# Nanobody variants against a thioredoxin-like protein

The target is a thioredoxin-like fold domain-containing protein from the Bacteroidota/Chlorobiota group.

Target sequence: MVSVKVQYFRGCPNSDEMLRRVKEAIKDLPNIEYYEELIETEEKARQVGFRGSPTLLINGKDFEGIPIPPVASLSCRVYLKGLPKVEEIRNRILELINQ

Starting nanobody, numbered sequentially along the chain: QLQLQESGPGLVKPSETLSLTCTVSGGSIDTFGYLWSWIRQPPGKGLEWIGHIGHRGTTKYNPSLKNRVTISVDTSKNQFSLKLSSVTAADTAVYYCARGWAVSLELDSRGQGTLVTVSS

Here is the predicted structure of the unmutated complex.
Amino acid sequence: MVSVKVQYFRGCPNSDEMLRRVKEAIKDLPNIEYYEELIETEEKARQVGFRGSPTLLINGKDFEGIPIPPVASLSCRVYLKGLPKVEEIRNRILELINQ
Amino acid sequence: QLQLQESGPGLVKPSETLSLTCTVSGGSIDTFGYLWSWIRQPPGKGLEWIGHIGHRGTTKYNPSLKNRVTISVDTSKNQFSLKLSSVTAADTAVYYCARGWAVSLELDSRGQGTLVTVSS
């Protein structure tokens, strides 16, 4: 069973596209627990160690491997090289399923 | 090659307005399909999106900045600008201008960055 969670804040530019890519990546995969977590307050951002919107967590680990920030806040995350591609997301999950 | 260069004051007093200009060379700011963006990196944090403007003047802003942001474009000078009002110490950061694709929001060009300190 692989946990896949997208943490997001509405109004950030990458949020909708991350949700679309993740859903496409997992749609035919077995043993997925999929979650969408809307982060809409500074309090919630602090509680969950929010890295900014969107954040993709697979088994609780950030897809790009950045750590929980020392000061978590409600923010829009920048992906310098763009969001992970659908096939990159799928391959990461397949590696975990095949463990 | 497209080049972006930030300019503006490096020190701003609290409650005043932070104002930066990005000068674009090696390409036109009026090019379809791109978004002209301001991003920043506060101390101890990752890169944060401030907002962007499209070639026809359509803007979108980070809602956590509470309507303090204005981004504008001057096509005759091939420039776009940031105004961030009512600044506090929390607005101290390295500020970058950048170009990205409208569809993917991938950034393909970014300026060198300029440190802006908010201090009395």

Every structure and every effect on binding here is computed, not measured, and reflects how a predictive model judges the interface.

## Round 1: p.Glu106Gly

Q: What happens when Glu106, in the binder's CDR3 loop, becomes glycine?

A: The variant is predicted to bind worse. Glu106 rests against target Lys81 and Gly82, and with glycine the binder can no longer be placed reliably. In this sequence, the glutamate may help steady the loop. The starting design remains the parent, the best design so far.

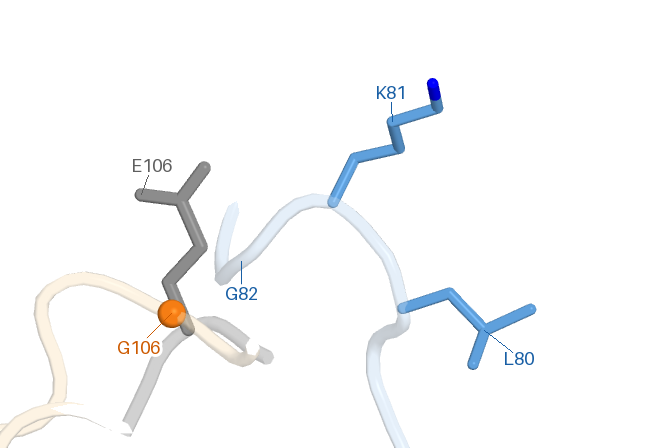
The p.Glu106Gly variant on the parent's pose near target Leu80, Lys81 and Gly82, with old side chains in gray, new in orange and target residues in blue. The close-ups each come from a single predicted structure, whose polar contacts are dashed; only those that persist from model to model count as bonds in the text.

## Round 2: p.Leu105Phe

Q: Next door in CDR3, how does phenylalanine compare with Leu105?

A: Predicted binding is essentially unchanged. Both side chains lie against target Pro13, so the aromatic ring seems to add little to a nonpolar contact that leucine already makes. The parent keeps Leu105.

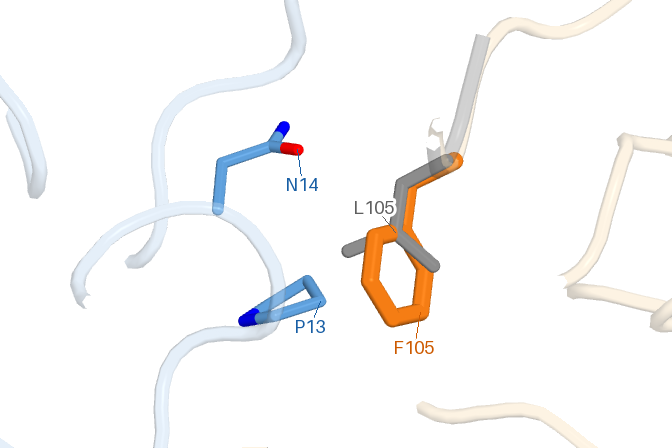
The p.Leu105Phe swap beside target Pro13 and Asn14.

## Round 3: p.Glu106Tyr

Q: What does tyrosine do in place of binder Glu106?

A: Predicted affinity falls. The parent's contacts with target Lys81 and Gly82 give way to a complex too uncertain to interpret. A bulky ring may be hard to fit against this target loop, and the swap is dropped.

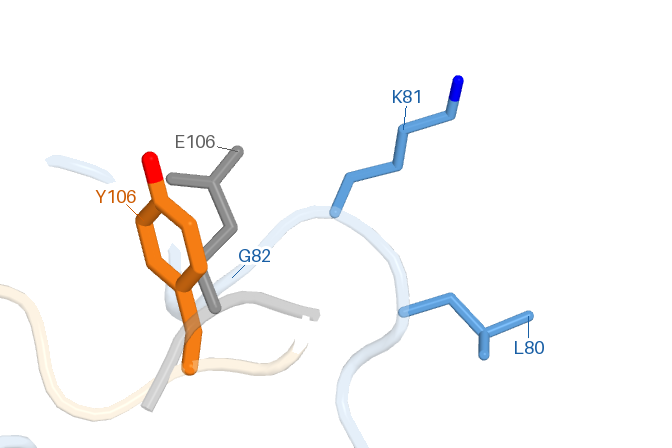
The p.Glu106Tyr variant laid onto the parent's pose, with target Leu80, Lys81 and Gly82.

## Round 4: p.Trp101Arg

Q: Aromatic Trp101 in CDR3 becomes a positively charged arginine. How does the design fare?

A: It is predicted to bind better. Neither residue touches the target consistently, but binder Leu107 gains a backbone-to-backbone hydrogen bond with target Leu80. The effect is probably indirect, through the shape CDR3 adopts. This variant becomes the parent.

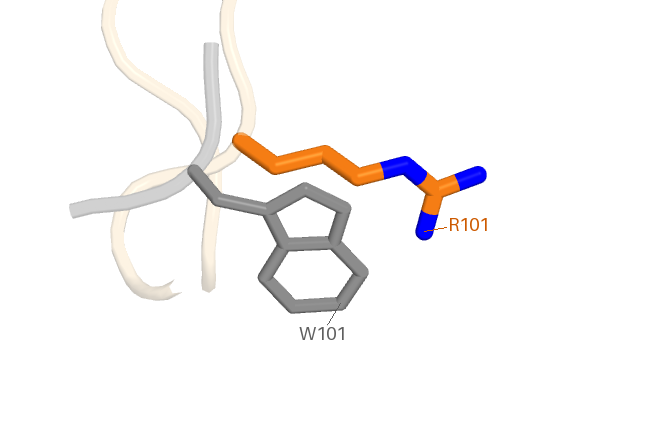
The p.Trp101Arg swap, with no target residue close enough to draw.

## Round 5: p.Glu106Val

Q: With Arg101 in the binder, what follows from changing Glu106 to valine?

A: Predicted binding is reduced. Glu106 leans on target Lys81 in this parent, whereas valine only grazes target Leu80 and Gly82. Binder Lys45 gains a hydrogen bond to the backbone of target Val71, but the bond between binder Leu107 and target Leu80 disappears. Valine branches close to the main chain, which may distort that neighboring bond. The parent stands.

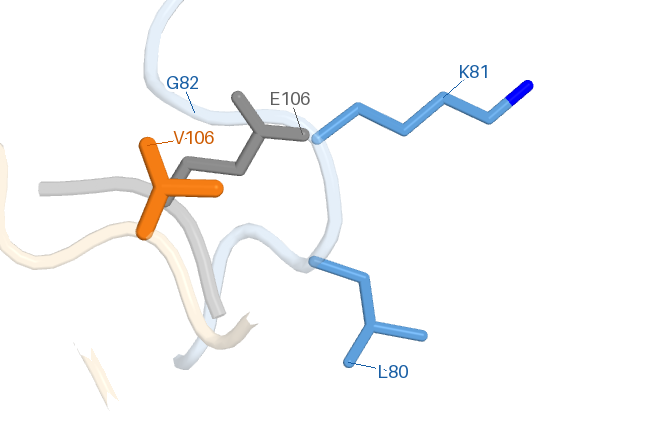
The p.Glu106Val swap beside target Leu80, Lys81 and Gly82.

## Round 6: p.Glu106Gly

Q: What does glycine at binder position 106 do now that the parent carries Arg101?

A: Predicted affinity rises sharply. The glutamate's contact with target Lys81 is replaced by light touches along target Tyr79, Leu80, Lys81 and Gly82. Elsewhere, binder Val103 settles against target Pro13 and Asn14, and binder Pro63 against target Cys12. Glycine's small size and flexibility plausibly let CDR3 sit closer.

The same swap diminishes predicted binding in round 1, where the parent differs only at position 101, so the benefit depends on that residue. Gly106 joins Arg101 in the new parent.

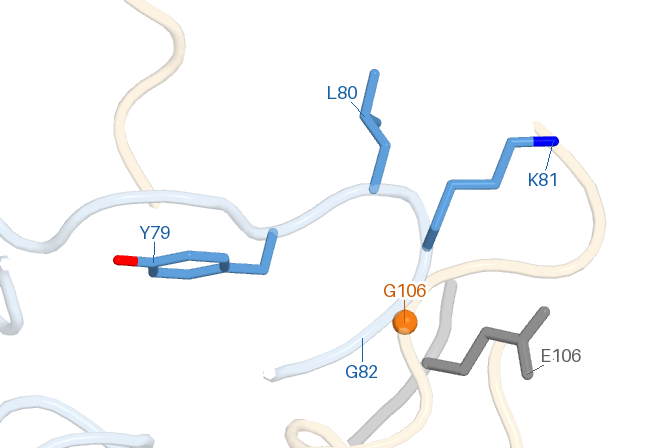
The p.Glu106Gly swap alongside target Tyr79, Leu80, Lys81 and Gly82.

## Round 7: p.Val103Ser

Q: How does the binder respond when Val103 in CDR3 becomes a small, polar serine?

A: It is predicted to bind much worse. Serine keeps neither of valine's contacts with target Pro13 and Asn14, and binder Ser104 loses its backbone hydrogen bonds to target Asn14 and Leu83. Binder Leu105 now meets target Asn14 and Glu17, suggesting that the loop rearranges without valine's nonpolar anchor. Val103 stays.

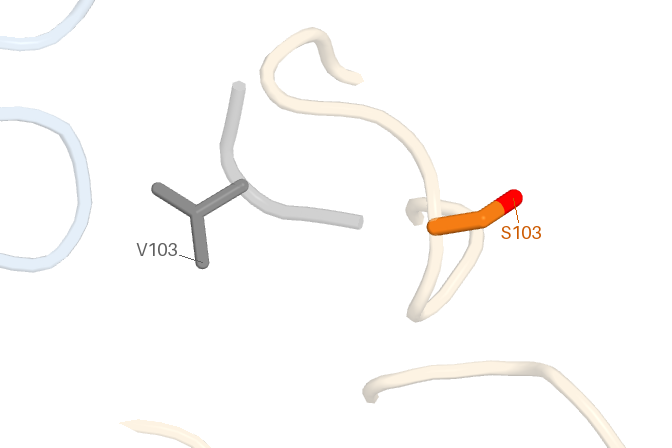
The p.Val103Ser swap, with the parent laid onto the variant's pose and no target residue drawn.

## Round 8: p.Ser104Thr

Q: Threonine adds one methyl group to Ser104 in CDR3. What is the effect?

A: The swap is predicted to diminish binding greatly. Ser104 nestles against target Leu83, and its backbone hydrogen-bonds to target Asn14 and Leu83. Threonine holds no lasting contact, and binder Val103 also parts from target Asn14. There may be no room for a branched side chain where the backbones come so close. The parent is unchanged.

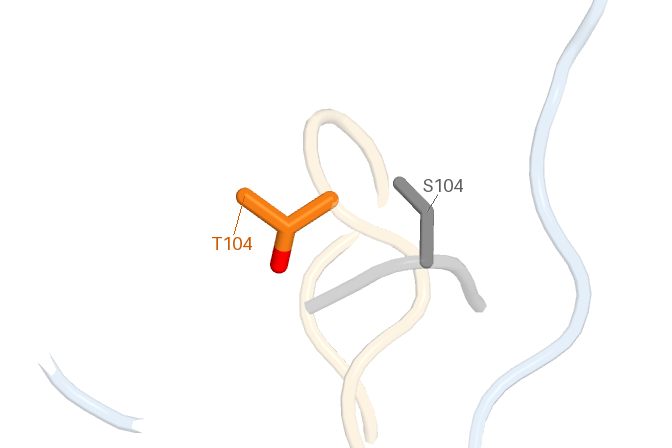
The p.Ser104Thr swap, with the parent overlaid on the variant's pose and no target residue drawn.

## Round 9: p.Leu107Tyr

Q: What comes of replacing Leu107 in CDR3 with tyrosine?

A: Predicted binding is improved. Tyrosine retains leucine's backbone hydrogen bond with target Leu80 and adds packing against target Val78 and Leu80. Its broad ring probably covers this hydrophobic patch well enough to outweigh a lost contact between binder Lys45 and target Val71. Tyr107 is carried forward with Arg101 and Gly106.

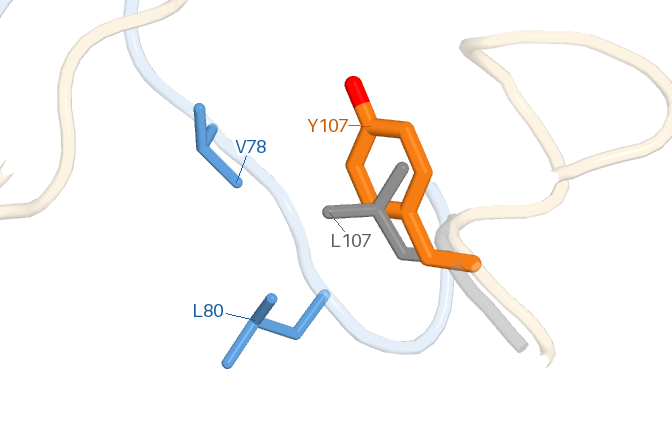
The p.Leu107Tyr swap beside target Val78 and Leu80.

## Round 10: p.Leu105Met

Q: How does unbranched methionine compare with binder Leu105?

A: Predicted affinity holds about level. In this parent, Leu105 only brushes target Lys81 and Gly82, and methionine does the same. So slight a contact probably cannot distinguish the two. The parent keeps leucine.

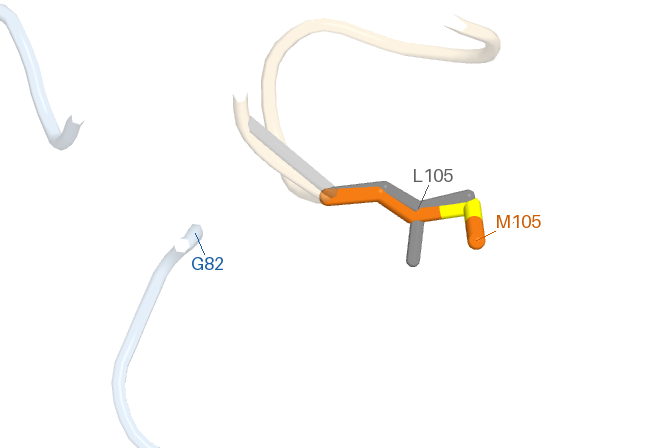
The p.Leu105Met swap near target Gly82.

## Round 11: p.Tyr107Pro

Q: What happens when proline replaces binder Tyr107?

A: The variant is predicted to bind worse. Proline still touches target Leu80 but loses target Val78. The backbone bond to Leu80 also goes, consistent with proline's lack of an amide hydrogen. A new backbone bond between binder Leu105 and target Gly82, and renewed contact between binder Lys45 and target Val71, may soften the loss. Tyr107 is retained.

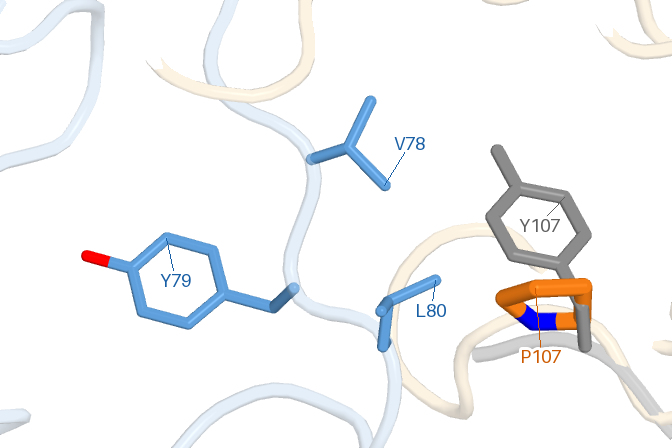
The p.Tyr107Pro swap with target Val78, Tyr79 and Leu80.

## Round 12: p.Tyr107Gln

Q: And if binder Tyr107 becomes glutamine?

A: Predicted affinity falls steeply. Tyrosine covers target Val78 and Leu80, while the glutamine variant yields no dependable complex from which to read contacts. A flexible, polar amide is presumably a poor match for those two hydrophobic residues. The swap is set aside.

What you will do: The answer is the lines of the material above, from the one containing "Q: How does the" down to the one containing "## Round 9: p.Leu107Tyr", given exactly and without images.

Solution to this task:
Q: How does the binder respond when Val103 in CDR3 becomes a small, polar serine?

A: It is predicted to bind much worse. Serine keeps neither of valine's contacts with target Pro13 and Asn14, and binder Ser104 loses its backbone hydrogen bonds to target Asn14 and Leu83. Binder Leu105 now meets target Asn14 and Glu17, suggesting that the loop rearranges without valine's nonpolar anchor. Val103 stays.

The p.Val103Ser swap, with the parent laid onto the variant's pose and no target residue drawn.

## Round 8: p.Ser104Thr

Q: Threonine adds one methyl group to Ser104 in CDR3. What is the effect?

A: The swap is predicted to diminish binding greatly. Ser104 nestles against target Leu83, and its backbone hydrogen-bonds to target Asn14 and Leu83. Threonine holds no lasting contact, and binder Val103 also parts from target Asn14. There may be no room for a branched side chain where the backbones come so close. The parent is unchanged.

The p.Ser104Thr swap, with the parent overlaid on the variant's pose and no target residue drawn.

## Round 9: p.Leu107Tyr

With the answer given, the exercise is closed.